#### [WHAT THE EXERCISE ASKS]
Hunt through the entries for the word "MNRGEVRWYSFKPPDKRRPVLILTRNSAISFLNDVTIAPVTSNIRDIPSEIVIGPEDGMPYHCAVNFDHIQTVSKDRLGELIATLSDDKMAEAGVAICFALGVEI" and copy each line in which it appears.

BEGIN

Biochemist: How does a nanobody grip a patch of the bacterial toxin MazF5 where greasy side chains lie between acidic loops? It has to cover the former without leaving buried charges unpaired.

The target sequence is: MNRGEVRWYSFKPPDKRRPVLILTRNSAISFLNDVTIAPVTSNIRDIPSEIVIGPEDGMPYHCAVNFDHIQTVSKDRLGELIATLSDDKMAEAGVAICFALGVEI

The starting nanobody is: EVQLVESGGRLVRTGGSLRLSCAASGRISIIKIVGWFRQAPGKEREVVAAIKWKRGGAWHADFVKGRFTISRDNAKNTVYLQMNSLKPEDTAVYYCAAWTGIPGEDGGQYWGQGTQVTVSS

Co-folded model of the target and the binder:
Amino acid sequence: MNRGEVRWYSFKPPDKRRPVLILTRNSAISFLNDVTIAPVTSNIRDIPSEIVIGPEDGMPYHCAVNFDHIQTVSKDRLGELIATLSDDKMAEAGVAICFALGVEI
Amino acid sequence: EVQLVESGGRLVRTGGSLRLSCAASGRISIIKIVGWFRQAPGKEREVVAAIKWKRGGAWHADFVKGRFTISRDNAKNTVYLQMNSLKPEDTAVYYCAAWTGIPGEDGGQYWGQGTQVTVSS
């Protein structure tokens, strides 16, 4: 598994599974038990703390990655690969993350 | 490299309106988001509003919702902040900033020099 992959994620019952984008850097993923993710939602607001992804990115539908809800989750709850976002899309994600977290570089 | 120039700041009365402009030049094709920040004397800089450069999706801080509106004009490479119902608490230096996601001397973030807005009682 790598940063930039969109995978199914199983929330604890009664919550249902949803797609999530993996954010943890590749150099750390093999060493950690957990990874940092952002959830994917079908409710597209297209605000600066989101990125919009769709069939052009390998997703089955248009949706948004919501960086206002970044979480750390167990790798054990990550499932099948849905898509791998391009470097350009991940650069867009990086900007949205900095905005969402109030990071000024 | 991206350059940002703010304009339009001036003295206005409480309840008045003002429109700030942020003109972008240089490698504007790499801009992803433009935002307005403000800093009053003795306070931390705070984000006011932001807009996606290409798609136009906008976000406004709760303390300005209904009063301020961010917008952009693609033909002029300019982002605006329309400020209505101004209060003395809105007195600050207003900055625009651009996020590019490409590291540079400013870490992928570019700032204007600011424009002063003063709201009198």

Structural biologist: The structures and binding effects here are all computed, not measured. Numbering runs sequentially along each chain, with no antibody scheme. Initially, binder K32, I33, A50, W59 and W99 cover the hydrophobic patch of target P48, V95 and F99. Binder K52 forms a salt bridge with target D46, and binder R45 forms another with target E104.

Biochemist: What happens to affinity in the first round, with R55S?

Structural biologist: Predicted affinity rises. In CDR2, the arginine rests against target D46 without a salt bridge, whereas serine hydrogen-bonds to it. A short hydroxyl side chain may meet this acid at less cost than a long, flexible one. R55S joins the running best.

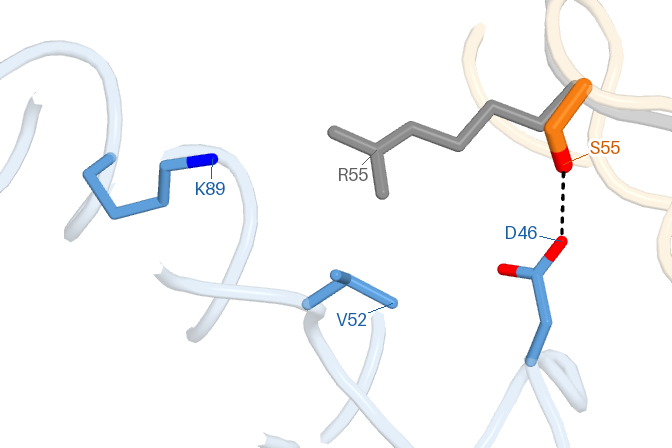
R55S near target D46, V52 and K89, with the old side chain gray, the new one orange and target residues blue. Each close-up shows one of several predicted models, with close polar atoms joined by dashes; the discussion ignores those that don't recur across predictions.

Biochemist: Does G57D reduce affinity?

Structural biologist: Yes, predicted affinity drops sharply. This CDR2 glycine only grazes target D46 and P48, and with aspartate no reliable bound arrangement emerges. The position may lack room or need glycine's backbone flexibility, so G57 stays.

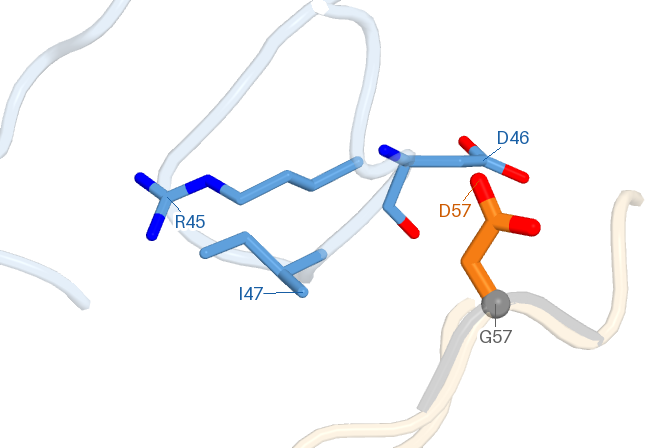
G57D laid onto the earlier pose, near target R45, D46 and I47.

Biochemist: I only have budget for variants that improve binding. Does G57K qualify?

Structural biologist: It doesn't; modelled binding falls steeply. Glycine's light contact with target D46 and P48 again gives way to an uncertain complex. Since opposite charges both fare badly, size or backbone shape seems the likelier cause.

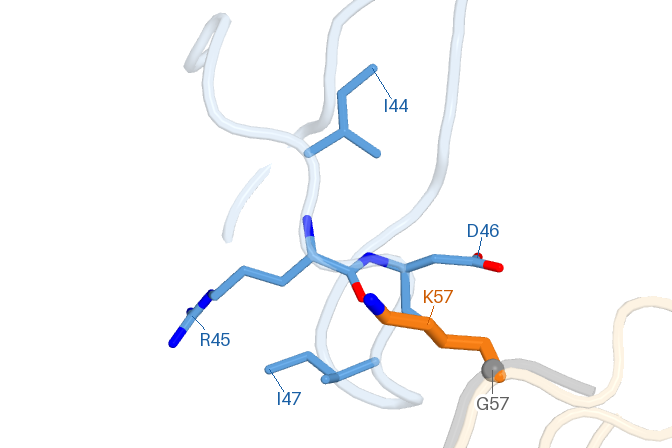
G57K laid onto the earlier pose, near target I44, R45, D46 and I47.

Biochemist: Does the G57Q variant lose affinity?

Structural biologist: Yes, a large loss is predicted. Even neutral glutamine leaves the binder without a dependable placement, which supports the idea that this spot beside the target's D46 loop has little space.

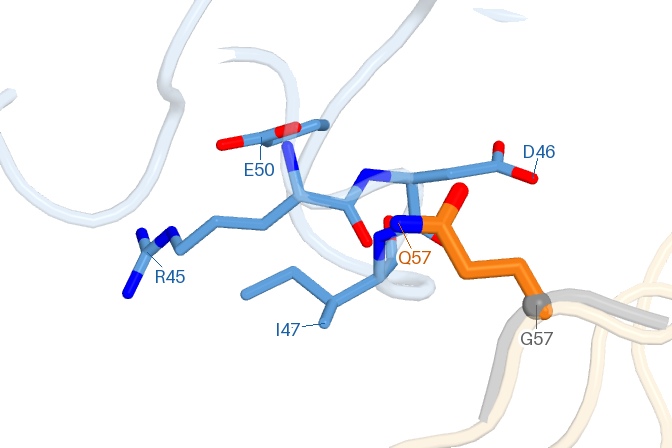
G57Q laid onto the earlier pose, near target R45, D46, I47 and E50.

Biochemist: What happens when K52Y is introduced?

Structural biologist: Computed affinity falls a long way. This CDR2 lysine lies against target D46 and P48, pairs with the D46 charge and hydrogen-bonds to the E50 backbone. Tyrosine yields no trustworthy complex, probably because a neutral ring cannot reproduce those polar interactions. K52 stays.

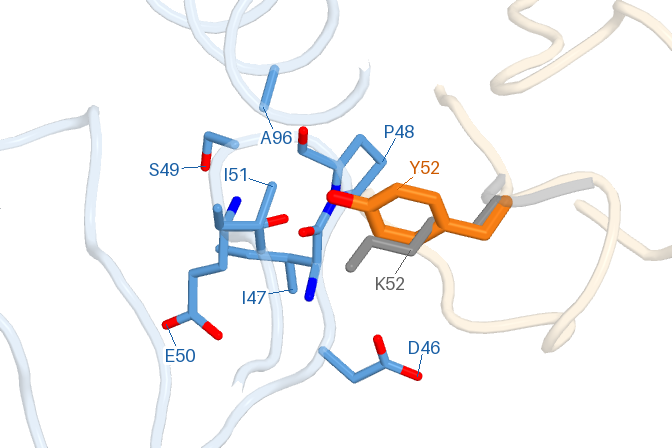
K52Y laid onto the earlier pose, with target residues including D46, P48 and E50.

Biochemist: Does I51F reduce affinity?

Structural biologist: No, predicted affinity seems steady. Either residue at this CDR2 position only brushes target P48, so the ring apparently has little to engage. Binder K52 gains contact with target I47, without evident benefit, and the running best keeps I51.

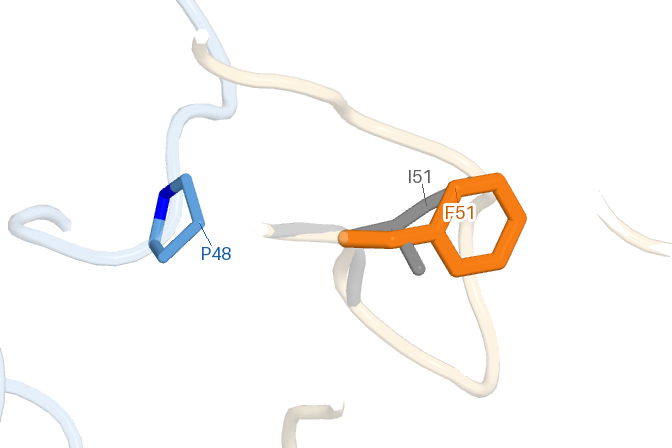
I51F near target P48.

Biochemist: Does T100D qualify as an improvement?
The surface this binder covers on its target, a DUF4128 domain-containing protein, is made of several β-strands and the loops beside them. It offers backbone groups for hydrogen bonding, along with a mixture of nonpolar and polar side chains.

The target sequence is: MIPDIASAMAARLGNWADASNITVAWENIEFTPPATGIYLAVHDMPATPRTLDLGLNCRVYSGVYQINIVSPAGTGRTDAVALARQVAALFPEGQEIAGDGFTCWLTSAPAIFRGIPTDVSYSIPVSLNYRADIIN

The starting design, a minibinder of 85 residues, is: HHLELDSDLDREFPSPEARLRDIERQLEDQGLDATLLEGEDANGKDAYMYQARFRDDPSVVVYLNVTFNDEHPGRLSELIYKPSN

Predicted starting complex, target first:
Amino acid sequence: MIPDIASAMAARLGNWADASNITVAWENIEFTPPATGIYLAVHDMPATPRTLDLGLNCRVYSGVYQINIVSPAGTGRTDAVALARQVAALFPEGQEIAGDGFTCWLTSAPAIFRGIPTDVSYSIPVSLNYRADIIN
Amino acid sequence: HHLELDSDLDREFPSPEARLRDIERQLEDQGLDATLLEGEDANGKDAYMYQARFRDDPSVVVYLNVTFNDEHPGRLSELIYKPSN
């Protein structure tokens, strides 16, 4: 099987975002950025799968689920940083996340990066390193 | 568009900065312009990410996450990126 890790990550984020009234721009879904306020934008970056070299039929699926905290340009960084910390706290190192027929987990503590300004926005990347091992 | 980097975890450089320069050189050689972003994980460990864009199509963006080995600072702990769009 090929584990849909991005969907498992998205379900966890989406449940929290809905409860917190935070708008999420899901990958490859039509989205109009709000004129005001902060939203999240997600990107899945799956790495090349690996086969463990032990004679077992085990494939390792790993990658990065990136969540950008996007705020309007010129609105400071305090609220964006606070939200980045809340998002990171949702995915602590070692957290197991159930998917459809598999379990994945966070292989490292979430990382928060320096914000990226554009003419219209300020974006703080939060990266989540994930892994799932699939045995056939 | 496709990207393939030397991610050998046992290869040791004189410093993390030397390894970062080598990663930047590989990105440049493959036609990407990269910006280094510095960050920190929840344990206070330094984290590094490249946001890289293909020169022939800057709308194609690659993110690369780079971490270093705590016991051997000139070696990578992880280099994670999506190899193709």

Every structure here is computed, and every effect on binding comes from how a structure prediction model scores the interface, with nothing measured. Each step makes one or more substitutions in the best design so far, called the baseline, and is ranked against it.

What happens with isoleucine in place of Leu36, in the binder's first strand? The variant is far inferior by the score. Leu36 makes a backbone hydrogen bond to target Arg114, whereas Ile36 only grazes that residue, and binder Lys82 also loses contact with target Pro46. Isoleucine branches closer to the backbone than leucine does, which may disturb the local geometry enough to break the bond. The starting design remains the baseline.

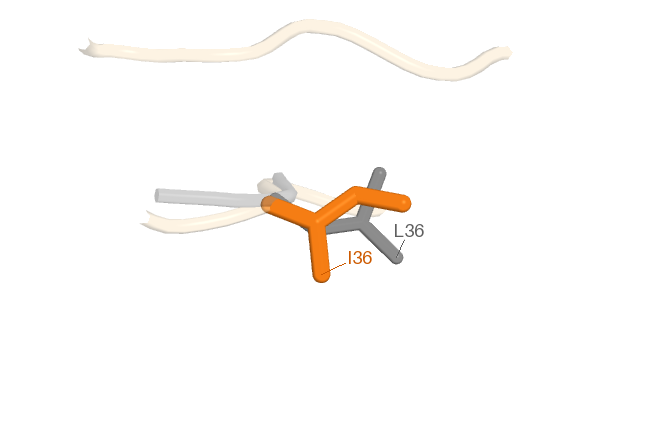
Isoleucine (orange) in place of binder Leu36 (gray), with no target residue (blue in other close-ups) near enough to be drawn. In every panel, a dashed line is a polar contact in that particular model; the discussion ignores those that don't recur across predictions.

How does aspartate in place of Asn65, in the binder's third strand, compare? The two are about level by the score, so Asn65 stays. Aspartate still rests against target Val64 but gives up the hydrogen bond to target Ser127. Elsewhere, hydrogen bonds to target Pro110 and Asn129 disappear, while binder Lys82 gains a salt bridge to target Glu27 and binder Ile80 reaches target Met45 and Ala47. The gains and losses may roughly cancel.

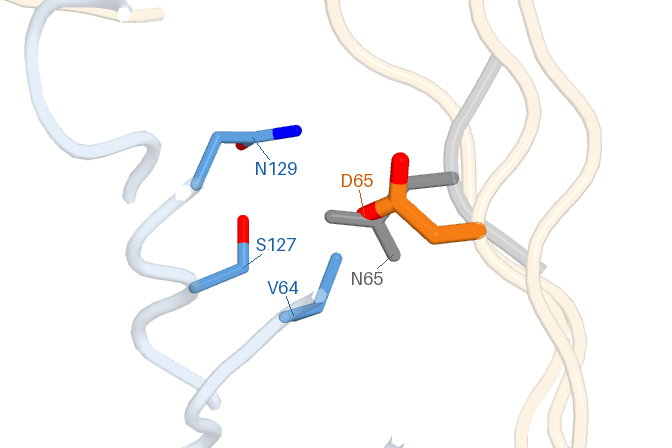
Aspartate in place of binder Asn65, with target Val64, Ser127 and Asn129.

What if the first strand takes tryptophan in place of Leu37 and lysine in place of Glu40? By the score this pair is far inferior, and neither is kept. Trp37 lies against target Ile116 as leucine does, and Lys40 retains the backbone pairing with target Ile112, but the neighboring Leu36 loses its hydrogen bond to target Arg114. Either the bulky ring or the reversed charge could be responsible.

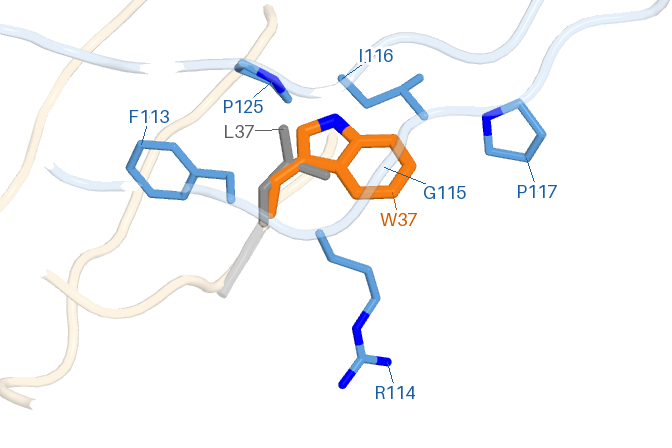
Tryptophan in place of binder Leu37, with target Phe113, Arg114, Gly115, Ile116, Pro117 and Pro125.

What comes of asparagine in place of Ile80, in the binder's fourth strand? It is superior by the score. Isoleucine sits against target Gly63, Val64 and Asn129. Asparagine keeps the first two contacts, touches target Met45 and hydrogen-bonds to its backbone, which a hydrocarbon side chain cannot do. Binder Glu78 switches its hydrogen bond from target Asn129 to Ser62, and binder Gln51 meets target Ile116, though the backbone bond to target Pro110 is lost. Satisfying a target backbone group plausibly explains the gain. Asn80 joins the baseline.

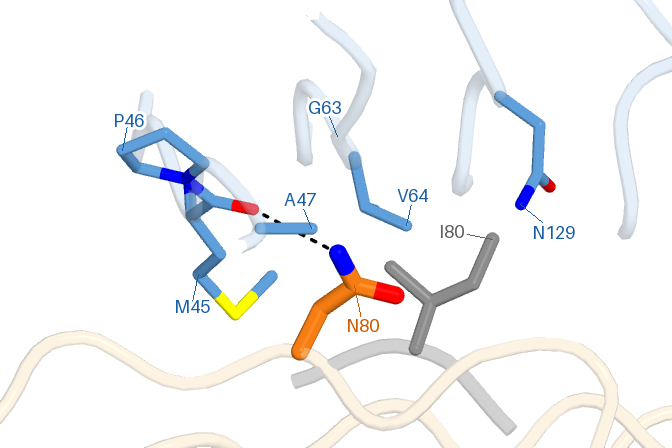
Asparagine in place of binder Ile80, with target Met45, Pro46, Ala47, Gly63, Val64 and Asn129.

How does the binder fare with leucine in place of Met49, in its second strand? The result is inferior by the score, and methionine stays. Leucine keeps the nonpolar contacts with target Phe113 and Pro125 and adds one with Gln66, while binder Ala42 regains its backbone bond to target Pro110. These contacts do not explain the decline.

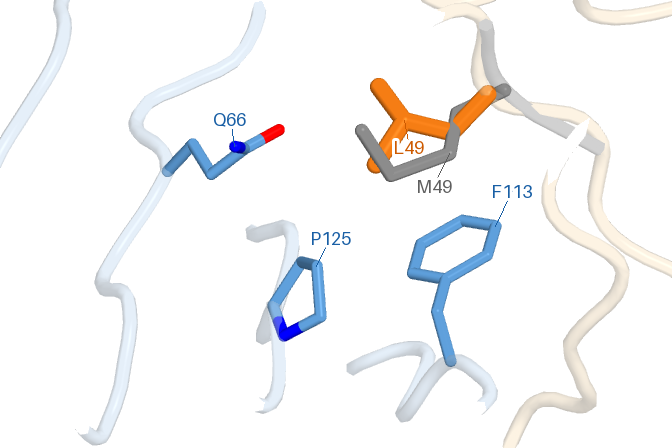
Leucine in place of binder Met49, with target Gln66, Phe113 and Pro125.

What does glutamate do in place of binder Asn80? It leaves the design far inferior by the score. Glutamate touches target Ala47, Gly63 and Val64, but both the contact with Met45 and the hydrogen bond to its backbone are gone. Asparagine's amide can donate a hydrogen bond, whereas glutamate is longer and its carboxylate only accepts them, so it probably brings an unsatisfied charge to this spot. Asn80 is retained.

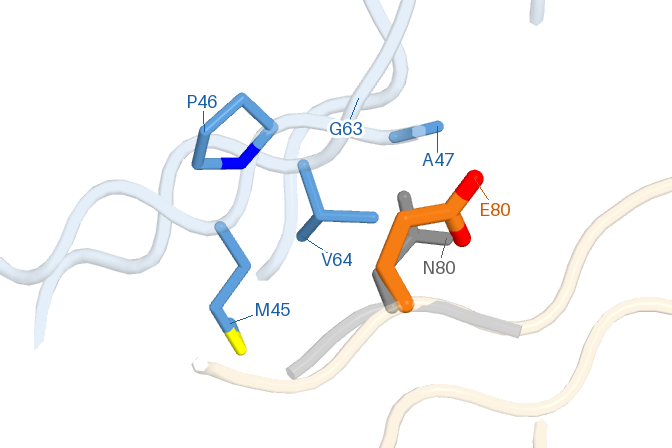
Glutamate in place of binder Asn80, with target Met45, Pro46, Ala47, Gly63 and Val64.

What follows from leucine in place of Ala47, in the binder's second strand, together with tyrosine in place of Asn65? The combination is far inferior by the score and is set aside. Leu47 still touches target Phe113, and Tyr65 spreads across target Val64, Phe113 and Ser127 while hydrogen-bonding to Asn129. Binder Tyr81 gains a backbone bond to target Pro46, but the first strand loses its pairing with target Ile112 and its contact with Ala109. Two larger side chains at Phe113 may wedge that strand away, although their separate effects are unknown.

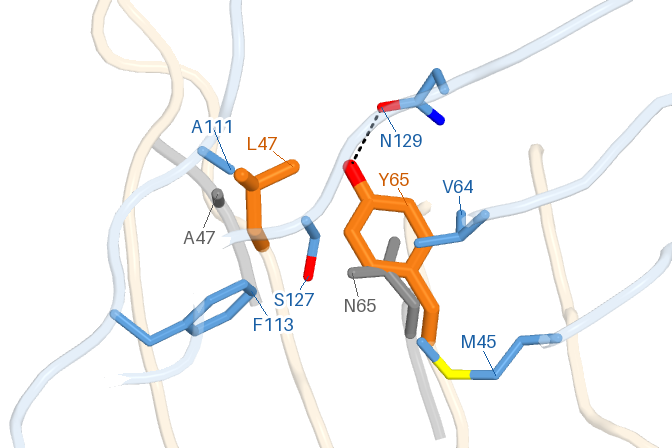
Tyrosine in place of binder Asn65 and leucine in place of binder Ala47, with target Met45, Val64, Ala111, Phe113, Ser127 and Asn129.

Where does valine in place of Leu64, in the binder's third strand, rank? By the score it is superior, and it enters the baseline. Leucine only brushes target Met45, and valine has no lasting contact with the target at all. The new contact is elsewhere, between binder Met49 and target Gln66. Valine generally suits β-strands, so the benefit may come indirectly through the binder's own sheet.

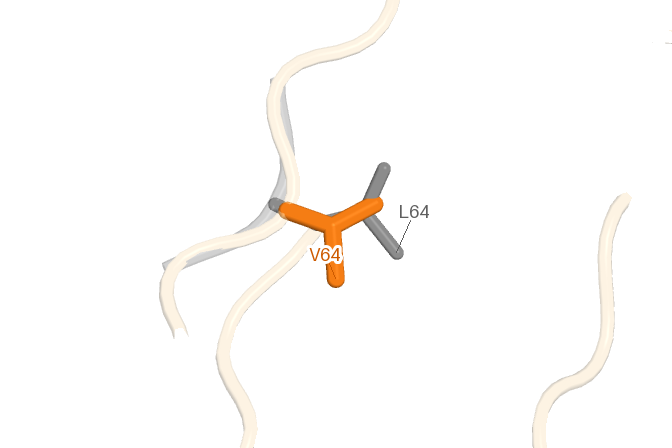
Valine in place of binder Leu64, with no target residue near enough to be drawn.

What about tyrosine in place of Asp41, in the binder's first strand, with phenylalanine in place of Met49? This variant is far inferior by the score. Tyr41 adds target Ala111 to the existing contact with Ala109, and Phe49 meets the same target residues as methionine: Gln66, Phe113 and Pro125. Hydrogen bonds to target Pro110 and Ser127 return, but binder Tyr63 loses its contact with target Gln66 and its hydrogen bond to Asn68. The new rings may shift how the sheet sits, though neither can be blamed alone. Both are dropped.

END

#### [RESPONSE BELOW]
The target sequence is: MNRGEVRWYSFKPPDKRRPVLILTRNSAISFLNDVTIAPVTSNIRDIPSEIVIGPEDGMPYHCAVNFDHIQTVSKDRLGELIATLSDDKMAEAGVAICFALGVEI
Amino acid sequence: MNRGEVRWYSFKPPDKRRPVLILTRNSAISFLNDVTIAPVTSNIRDIPSEIVIGPEDGMPYHCAVNFDHIQTVSKDRLGELIATLSDDKMAEAGVAICFALGVEI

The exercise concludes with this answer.